Впрочем, тут ко мне подлетел молодой родственник Аттала Гегелох - кудлатый, с войлоком вместо волос на башке, квадратный, с такими большими ногами, что я подивился, где он на свои лапы сапоги нашел. Не любил я таких пучешарых, с красными надутыми губами в густо-черной бороде, но он отвлек меня от печальных мыслей, вился и стелился, мед с языка так и капал, я встряхнулся и внимал благосклонно, хотя и с немалым удивлением - я его знать не знал, а он вел себя, как лучший друг и ближайший родственник: внимательно расспрашивал, как я проводил время в горах, и горячо нахваливал всё подряд. От добрых слов я в миг размяк, поделился с ним своим горем, рассказал о смерти Алекто, и Гегелох сочувствовал чуть не со слезами на глазах, даже обещал подарить щенка от своей лучшей суки.
Отцу он сказал проникновенно:
- Благородного юношу сразу можно отличить. Видно, что мальчик никогда не пачкал рук работой. И красотой его боги одарили сверх меры…
- Только радости от этого что-то не видать, - вяло сказал отец. - Впрочем, у богов все дары такие…

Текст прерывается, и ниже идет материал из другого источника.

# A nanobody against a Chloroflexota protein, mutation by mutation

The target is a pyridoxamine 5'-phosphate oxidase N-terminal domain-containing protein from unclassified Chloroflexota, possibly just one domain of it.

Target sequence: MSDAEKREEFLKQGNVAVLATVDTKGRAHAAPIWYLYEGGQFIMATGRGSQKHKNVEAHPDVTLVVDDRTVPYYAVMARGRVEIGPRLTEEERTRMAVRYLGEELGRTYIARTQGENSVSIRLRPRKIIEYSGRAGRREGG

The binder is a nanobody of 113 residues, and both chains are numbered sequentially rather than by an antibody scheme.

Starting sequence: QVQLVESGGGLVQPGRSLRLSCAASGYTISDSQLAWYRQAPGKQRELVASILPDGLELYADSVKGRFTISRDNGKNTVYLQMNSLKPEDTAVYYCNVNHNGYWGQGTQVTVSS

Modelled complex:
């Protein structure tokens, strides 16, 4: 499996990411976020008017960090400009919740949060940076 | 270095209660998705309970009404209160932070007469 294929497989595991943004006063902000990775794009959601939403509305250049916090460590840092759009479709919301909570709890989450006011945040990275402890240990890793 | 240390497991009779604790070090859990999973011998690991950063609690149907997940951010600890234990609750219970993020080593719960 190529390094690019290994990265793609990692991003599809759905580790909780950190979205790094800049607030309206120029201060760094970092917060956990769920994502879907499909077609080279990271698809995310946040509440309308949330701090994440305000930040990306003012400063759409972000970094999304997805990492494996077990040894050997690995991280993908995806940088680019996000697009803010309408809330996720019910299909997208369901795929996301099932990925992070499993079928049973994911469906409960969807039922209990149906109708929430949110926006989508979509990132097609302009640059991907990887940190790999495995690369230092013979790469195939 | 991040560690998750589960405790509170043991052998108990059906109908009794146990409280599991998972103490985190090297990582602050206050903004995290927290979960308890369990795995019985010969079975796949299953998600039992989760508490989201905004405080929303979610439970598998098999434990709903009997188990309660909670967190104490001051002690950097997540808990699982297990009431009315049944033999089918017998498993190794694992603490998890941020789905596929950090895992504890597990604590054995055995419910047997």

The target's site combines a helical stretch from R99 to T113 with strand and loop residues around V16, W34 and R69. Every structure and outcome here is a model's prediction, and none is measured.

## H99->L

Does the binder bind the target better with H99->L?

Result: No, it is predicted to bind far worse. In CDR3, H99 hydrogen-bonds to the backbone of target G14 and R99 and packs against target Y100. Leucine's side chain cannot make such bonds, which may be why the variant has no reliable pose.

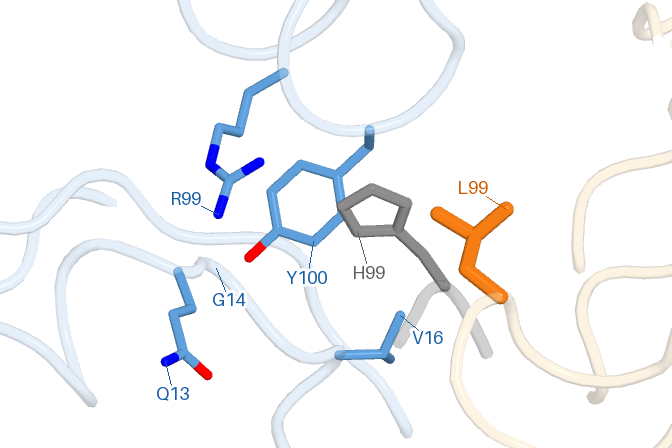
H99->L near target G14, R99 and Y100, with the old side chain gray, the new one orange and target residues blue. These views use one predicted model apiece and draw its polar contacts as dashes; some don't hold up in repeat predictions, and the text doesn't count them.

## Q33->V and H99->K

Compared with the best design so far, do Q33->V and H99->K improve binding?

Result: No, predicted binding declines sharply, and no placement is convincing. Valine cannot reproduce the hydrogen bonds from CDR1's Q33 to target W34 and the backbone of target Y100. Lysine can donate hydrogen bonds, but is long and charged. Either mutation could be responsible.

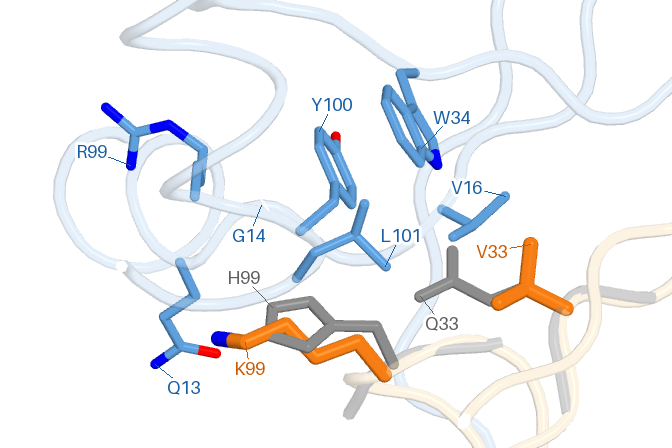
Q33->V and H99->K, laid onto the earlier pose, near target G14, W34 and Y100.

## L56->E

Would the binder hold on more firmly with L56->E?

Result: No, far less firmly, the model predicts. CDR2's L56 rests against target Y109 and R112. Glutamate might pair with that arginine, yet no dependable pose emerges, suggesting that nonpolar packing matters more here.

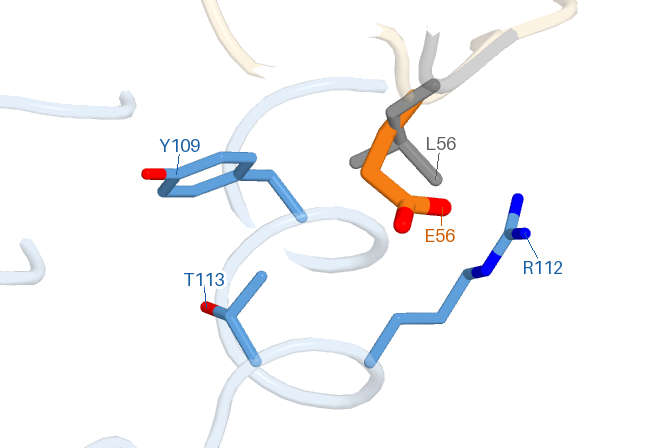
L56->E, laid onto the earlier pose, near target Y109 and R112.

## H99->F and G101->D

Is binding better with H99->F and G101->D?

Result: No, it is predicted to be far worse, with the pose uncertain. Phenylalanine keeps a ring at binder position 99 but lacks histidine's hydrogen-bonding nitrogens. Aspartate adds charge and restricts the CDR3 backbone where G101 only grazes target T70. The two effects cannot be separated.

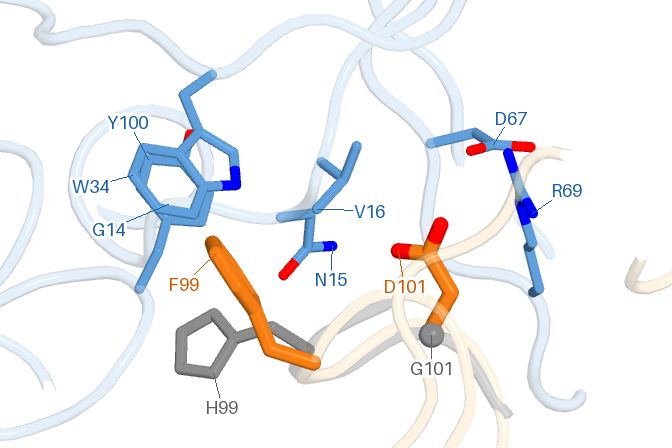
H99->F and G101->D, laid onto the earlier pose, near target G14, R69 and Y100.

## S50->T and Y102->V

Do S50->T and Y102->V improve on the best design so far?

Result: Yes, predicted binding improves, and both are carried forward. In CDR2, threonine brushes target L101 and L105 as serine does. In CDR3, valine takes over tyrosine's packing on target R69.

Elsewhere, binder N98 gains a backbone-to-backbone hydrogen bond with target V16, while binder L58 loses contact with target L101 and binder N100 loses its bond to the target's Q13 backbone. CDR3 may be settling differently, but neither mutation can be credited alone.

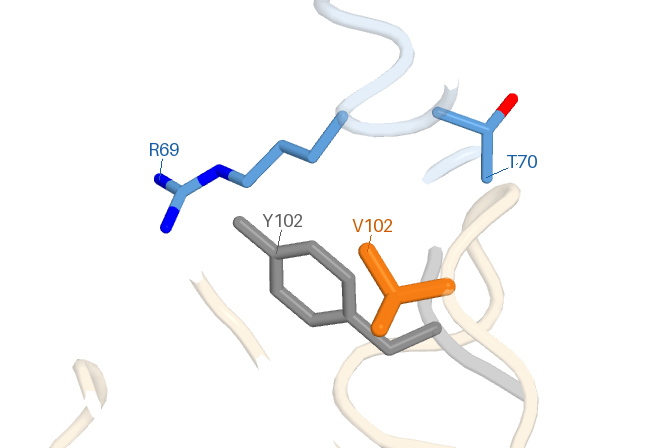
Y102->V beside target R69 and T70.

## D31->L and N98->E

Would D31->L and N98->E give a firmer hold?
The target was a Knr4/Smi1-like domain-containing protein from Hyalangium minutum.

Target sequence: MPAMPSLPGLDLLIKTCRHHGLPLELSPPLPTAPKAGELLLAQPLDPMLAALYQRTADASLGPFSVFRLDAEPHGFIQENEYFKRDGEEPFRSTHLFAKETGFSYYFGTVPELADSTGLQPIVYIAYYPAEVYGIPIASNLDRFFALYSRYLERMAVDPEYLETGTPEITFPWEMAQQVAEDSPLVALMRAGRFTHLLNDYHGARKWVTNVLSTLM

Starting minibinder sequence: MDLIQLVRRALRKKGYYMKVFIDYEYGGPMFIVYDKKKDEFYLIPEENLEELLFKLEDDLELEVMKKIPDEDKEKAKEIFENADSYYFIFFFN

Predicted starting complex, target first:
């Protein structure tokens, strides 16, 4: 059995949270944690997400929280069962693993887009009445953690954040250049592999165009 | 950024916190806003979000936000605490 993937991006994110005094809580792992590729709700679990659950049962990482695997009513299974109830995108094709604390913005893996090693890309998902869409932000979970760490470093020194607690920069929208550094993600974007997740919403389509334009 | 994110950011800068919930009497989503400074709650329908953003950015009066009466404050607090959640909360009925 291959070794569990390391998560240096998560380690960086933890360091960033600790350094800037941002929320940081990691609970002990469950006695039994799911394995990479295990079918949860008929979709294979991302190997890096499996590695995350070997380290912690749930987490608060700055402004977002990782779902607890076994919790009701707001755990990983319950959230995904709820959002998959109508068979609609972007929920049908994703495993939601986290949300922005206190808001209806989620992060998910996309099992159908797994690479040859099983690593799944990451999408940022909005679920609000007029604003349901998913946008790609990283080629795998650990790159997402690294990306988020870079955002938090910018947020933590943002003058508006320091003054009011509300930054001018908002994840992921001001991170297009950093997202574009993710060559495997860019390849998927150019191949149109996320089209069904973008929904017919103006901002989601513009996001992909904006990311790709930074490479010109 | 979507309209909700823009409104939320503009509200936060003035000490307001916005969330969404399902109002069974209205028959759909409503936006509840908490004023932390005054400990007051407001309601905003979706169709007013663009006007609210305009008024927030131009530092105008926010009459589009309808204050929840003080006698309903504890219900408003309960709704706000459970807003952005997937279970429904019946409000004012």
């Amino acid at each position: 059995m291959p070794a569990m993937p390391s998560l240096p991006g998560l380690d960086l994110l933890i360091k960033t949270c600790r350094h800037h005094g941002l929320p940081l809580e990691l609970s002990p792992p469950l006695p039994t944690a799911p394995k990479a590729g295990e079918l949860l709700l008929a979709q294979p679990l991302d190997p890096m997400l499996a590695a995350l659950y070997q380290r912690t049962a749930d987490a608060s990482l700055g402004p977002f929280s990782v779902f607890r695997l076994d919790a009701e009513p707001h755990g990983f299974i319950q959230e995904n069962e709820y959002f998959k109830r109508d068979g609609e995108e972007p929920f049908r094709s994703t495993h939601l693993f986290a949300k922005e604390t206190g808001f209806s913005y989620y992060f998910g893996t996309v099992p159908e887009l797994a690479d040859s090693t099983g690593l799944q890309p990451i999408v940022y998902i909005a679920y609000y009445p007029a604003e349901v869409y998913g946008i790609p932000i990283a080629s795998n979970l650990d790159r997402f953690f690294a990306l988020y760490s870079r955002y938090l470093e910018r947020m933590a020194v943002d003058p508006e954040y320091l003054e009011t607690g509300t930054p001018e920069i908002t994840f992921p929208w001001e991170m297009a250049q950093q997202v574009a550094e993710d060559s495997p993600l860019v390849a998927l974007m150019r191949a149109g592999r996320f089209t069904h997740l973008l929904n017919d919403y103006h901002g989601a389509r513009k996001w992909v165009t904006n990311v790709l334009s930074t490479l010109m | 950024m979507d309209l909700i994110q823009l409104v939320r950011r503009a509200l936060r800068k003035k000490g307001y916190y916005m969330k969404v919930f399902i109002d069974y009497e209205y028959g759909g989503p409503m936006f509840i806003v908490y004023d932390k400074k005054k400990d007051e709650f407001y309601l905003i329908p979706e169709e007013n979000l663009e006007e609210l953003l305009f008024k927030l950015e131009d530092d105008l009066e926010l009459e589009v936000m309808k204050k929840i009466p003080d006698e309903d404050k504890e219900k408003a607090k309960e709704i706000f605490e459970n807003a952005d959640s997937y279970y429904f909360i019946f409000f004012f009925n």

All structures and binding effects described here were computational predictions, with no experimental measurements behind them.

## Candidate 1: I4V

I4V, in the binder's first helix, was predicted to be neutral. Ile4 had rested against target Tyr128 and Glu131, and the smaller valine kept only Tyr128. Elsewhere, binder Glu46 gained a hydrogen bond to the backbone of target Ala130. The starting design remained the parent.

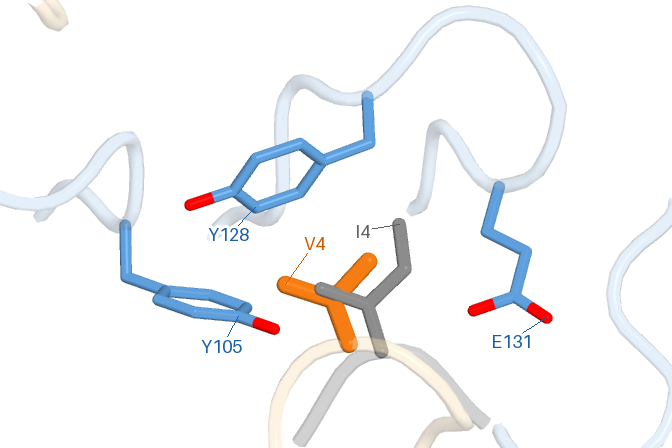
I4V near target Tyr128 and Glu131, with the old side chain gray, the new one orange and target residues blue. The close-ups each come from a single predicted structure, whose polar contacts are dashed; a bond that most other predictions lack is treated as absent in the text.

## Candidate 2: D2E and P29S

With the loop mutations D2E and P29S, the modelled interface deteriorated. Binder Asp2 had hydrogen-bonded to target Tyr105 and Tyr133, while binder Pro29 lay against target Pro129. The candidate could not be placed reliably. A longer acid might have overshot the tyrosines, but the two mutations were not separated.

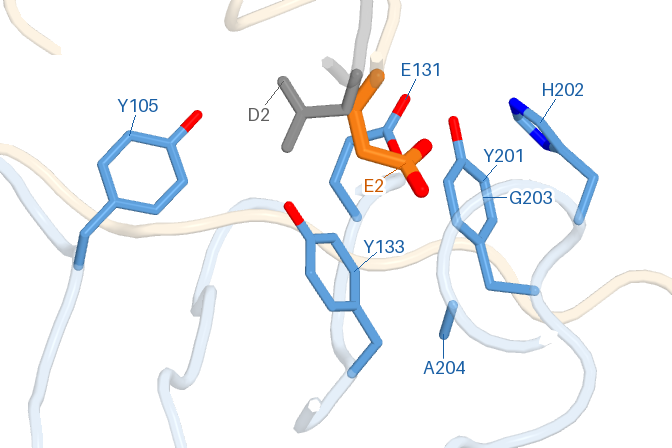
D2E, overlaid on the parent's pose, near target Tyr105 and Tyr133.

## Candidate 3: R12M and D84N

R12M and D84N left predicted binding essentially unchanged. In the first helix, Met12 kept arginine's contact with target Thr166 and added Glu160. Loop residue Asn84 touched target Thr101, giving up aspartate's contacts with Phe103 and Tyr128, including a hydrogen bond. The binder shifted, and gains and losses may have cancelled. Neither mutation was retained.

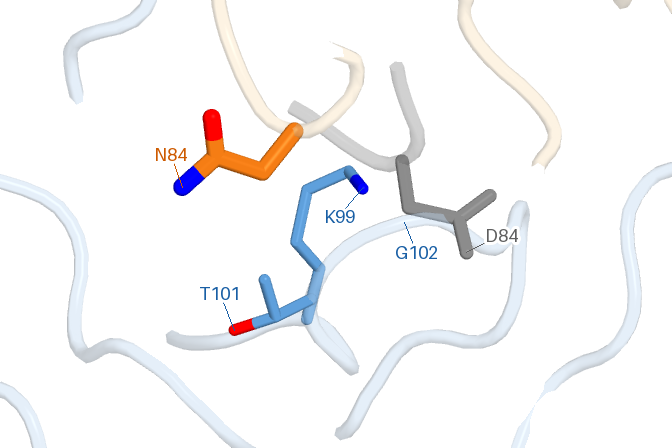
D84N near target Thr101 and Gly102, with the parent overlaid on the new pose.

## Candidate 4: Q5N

А я немножко воспрял духом: вон он как вьется, видно, все же люди нас уважают; оживился, засверкал зубами и глазами… Гегелох непременно хотел поделиться с нами охотничьей добычей и, суетясь по родственному, пристроил на нашу телегу бедро убитого оленя, оглядываясь на меня через плечо. Он разливался соловьем и даже умудрился ухватить меня за колено, когда я задумался. Отец посматривал недовольно, и когда мы попрощались с охотниками, осуждающе сказал:
- За тобой и в диком лесу толпа сатиров увяжется.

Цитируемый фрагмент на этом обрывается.